Exercise requirements: Without the images, set down each entry exactly.

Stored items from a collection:
————————
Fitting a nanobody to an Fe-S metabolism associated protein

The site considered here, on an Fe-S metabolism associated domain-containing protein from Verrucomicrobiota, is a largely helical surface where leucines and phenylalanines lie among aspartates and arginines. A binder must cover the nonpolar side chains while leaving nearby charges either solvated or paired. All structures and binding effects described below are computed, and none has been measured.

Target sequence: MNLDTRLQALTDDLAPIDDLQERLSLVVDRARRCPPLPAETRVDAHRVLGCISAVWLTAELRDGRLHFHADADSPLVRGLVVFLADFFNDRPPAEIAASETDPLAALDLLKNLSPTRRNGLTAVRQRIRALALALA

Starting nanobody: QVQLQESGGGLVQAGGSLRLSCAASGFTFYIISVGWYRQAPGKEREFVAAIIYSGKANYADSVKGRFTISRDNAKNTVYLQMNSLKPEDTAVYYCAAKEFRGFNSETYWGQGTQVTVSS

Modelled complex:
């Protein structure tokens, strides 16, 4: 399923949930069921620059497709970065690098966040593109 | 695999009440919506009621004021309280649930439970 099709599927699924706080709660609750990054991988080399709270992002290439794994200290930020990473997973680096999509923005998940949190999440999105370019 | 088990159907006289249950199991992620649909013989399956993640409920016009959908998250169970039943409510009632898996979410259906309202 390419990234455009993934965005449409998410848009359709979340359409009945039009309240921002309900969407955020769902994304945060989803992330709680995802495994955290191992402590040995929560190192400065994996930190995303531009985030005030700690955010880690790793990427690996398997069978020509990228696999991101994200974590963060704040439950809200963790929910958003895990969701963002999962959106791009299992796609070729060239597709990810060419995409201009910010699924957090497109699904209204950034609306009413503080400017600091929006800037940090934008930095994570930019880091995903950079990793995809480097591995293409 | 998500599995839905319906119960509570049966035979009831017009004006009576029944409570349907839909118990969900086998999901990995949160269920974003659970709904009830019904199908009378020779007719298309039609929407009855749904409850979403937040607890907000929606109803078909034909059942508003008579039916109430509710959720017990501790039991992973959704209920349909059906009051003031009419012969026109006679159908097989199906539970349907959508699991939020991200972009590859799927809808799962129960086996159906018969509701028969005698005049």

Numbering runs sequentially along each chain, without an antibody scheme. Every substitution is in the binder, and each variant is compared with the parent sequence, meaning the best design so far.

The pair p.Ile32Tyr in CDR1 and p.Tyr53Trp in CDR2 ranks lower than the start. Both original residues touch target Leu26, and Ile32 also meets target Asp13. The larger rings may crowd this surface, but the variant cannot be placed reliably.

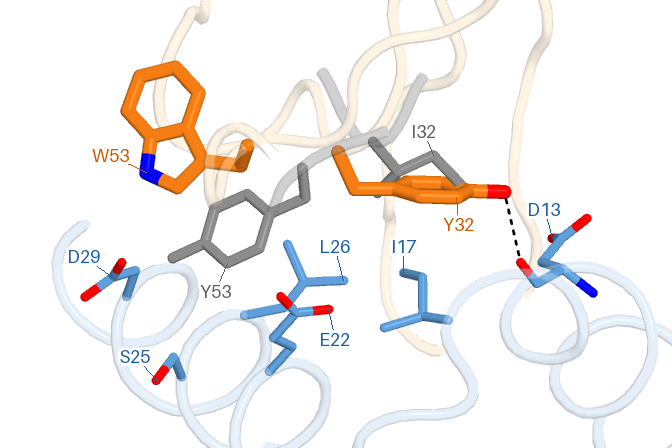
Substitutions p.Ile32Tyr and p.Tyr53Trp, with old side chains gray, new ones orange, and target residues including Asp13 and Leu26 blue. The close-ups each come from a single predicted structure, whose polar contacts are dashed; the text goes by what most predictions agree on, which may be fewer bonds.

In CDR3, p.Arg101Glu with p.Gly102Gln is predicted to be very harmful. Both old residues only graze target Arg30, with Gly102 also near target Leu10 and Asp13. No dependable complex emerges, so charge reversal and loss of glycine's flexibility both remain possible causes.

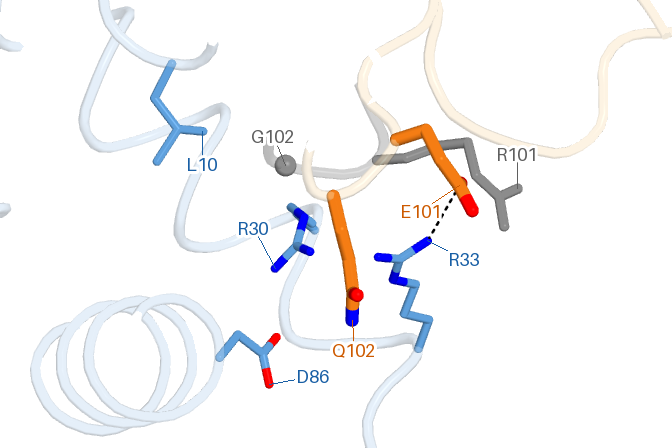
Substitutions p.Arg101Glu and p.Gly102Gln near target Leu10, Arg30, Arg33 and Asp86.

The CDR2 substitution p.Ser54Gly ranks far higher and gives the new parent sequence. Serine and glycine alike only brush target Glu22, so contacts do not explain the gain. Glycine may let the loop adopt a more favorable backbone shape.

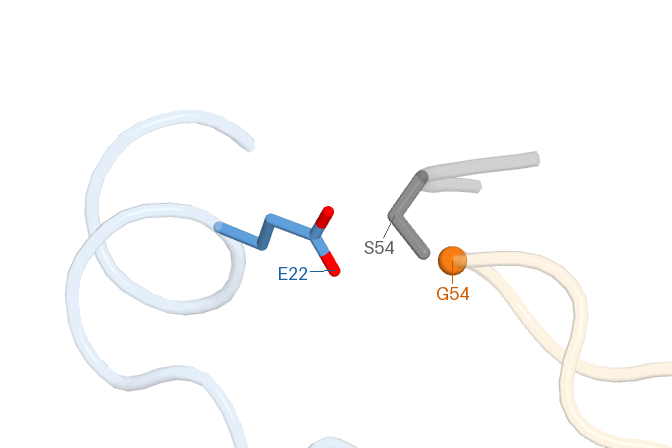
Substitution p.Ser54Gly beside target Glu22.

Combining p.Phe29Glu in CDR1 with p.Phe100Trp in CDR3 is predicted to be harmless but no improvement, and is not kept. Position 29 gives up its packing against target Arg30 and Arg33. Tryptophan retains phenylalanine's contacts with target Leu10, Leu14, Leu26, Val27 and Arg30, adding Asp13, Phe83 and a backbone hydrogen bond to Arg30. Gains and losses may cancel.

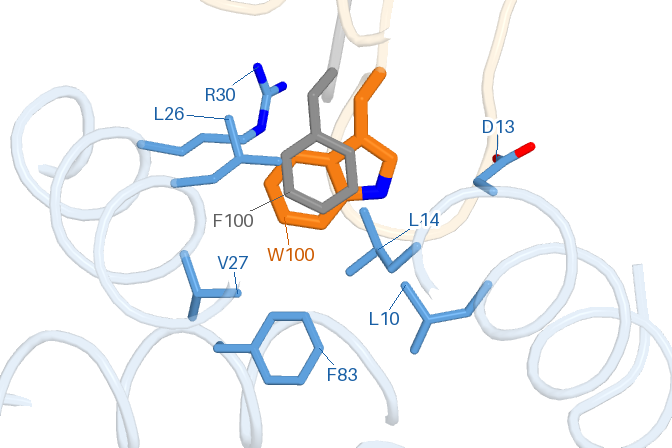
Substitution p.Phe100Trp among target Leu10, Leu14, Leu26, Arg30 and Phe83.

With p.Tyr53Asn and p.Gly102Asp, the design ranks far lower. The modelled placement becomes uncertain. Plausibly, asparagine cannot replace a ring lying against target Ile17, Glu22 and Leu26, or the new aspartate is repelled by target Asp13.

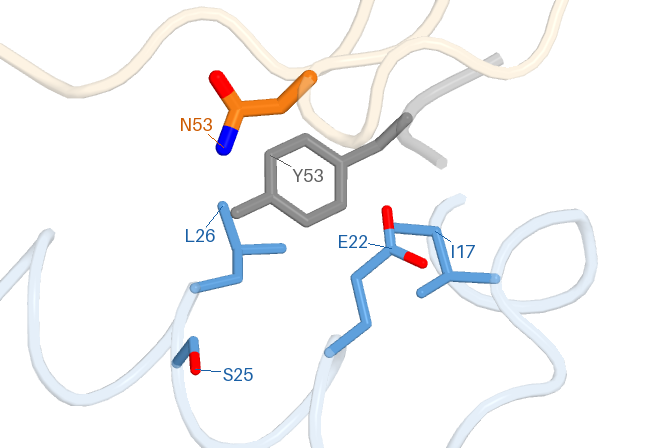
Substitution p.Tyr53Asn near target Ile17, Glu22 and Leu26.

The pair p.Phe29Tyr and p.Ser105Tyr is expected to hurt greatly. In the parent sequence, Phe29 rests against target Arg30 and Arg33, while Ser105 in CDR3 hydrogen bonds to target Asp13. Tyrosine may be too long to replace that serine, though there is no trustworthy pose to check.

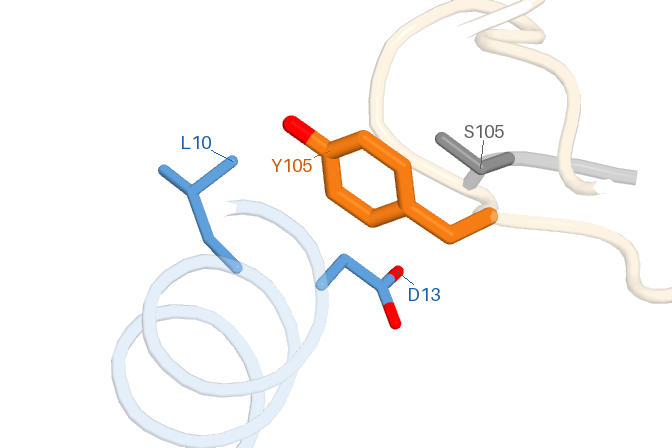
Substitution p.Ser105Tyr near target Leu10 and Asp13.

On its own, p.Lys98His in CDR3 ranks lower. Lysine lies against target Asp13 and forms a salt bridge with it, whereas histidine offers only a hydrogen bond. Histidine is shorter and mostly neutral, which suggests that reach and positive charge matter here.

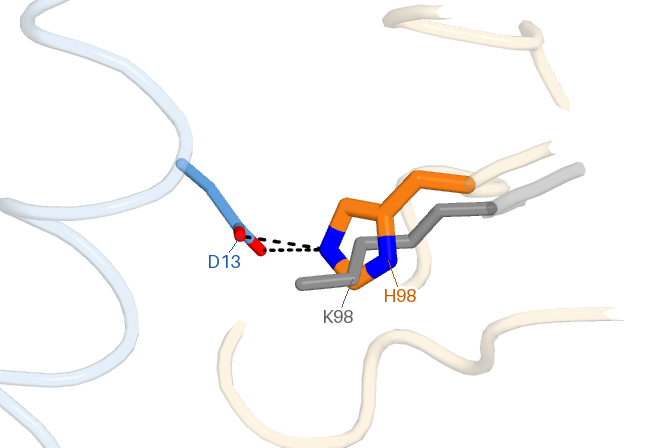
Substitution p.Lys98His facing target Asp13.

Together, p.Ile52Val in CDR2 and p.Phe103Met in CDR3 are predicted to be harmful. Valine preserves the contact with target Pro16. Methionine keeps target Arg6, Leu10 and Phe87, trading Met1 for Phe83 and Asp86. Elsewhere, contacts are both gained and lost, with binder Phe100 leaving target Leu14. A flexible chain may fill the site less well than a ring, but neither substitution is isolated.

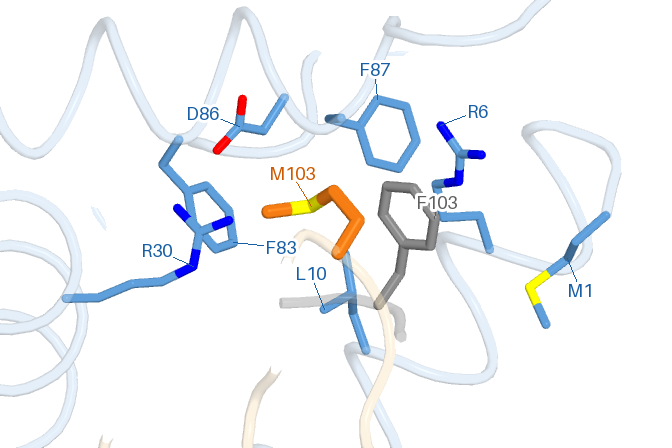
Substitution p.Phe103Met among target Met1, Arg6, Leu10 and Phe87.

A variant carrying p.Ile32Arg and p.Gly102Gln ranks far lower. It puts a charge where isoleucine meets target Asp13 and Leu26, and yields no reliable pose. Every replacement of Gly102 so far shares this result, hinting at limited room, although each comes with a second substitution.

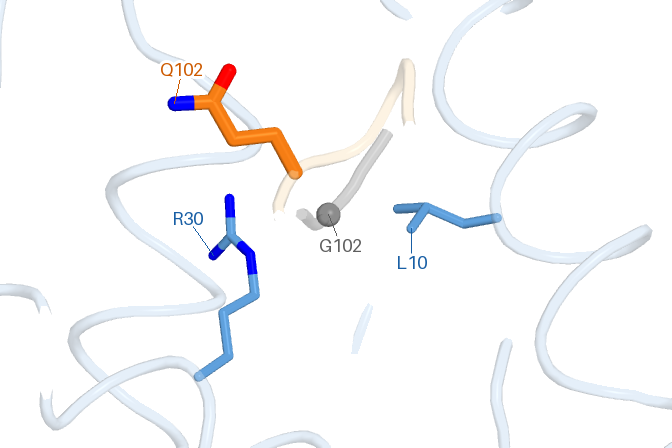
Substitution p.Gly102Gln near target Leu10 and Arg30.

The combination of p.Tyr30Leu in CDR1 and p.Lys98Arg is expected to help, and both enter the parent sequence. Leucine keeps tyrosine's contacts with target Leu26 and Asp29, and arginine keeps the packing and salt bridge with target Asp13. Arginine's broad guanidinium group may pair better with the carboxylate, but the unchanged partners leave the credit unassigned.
————————
Task result:
Fitting a nanobody to an Fe-S metabolism associated protein

The site considered here, on an Fe-S metabolism associated domain-containing protein from Verrucomicrobiota, is a largely helical surface where leucines and phenylalanines lie among aspartates and arginines. A binder must cover the nonpolar side chains while leaving nearby charges either solvated or paired. All structures and binding effects described below are computed, and none has been measured.

Target sequence: MNLDTRLQALTDDLAPIDDLQERLSLVVDRARRCPPLPAETRVDAHRVLGCISAVWLTAELRDGRLHFHADADSPLVRGLVVFLADFFNDRPPAEIAASETDPLAALDLLKNLSPTRRNGLTAVRQRIRALALALA

Starting nanobody: QVQLQESGGGLVQAGGSLRLSCAASGFTFYIISVGWYRQAPGKEREFVAAIIYSGKANYADSVKGRFTISRDNAKNTVYLQMNSLKPEDTAVYYCAAKEFRGFNSETYWGQGTQVTVSS

Modelled complex:
């Protein structure tokens, strides 16, 4: 399923949930069921620059497709970065690098966040593109 | 695999009440919506009621004021309280649930439970 099709599927699924706080709660609750990054991988080399709270992002290439794994200290930020990473997973680096999509923005998940949190999440999105370019 | 088990159907006289249950199991992620649909013989399956993640409920016009959908998250169970039943409510009632898996979410259906309202 390419990234455009993934965005449409998410848009359709979340359409009945039009309240921002309900969407955020769902994304945060989803992330709680995802495994955290191992402590040995929560190192400065994996930190995303531009985030005030700690955010880690790793990427690996398997069978020509990228696999991101994200974590963060704040439950809200963790929910958003895990969701963002999962959106791009299992796609070729060239597709990810060419995409201009910010699924957090497109699904209204950034609306009413503080400017600091929006800037940090934008930095994570930019880091995903950079990793995809480097591995293409 | 998500599995839905319906119960509570049966035979009831017009004006009576029944409570349907839909118990969900086998999901990995949160269920974003659970709904009830019904199908009378020779007719298309039609929407009855749904409850979403937040607890907000929606109803078909034909059942508003008579039916109430509710959720017990501790039991992973959704209920349909059906009051003031009419012969026109006679159908097989199906539970349907959508699991939020991200972009590859799927809808799962129960086996159906018969509701028969005698005049």

Numbering runs sequentially along each chain, without an antibody scheme. Every substitution is in the binder, and each variant is compared with the parent sequence, meaning the best design so far.

The pair p.Ile32Tyr in CDR1 and p.Tyr53Trp in CDR2 ranks lower than the start. Both original residues touch target Leu26, and Ile32 also meets target Asp13. The larger rings may crowd this surface, but the variant cannot be placed reliably.

Substitutions p.Ile32Tyr and p.Tyr53Trp, with old side chains gray, new ones orange, and target residues including Asp13 and Leu26 blue. The close-ups each come from a single predicted structure, whose polar contacts are dashed; the text goes by what most predictions agree on, which may be fewer bonds.

In CDR3, p.Arg101Glu with p.Gly102Gln is predicted to be very harmful. Both old residues only graze target Arg30, with Gly102 also near target Leu10 and Asp13. No dependable complex emerges, so charge reversal and loss of glycine's flexibility both remain possible causes.

Substitutions p.Arg101Glu and p.Gly102Gln near target Leu10, Arg30, Arg33 and Asp86.

The CDR2 substitution p.Ser54Gly ranks far higher and gives the new parent sequence. Serine and glycine alike only brush target Glu22, so contacts do not explain the gain. Glycine may let the loop adopt a more favorable backbone shape.

Substitution p.Ser54Gly beside target Glu22.

Combining p.Phe29Glu in CDR1 with p.Phe100Trp in CDR3 is predicted to be harmless but no improvement, and is not kept. Position 29 gives up its packing against target Arg30 and Arg33. Tryptophan retains phenylalanine's contacts with target Leu10, Leu14, Leu26, Val27 and Arg30, adding Asp13, Phe83 and a backbone hydrogen bond to Arg30. Gains and losses may cancel.

Substitution p.Phe100Trp among target Leu10, Leu14, Leu26, Arg30 and Phe83.

With p.Tyr53Asn and p.Gly102Asp, the design ranks far lower. The modelled placement becomes uncertain. Plausibly, asparagine cannot replace a ring lying against target Ile17, Glu22 and Leu26, or the new aspartate is repelled by target Asp13.

Substitution p.Tyr53Asn near target Ile17, Glu22 and Leu26.

The pair p.Phe29Tyr and p.Ser105Tyr is expected to hurt greatly. In the parent sequence, Phe29 rests against target Arg30 and Arg33, while Ser105 in CDR3 hydrogen bonds to target Asp13. Tyrosine may be too long to replace that serine, though there is no trustworthy pose to check.

Substitution p.Ser105Tyr near target Leu10 and Asp13.

On its own, p.Lys98His in CDR3 ranks lower. Lysine lies against target Asp13 and forms a salt bridge with it, whereas histidine offers only a hydrogen bond. Histidine is shorter and mostly neutral, which suggests that reach and positive charge matter here.

Substitution p.Lys98His facing target Asp13.

Together, p.Ile52Val in CDR2 and p.Phe103Met in CDR3 are predicted to be harmful. Valine preserves the contact with target Pro16. Methionine keeps target Arg6, Leu10 and Phe87, trading Met1 for Phe83 and Asp86. Elsewhere, contacts are both gained and lost, with binder Phe100 leaving target Leu14. A flexible chain may fill the site less well than a ring, but neither substitution is isolated.

Substitution p.Phe103Met among target Met1, Arg6, Leu10 and Phe87.

A variant carrying p.Ile32Arg and p.Gly102Gln ranks far lower. It puts a charge where isoleucine meets target Asp13 and Leu26, and yields no reliable pose. Every replacement of Gly102 so far shares this result, hinting at limited room, although each comes with a second substitution.

Substitution p.Gly102Gln near target Leu10 and Arg30.

The combination of p.Tyr30Leu in CDR1 and p.Lys98Arg is expected to help, and both enter the parent sequence. Leucine keeps tyrosine's contacts with target Leu26 and Asp29, and arginine keeps the packing and salt bridge with target Asp13. Arginine's broad guanidinium group may pair better with the carboxylate, but the unchanged partners leave the credit unassigned.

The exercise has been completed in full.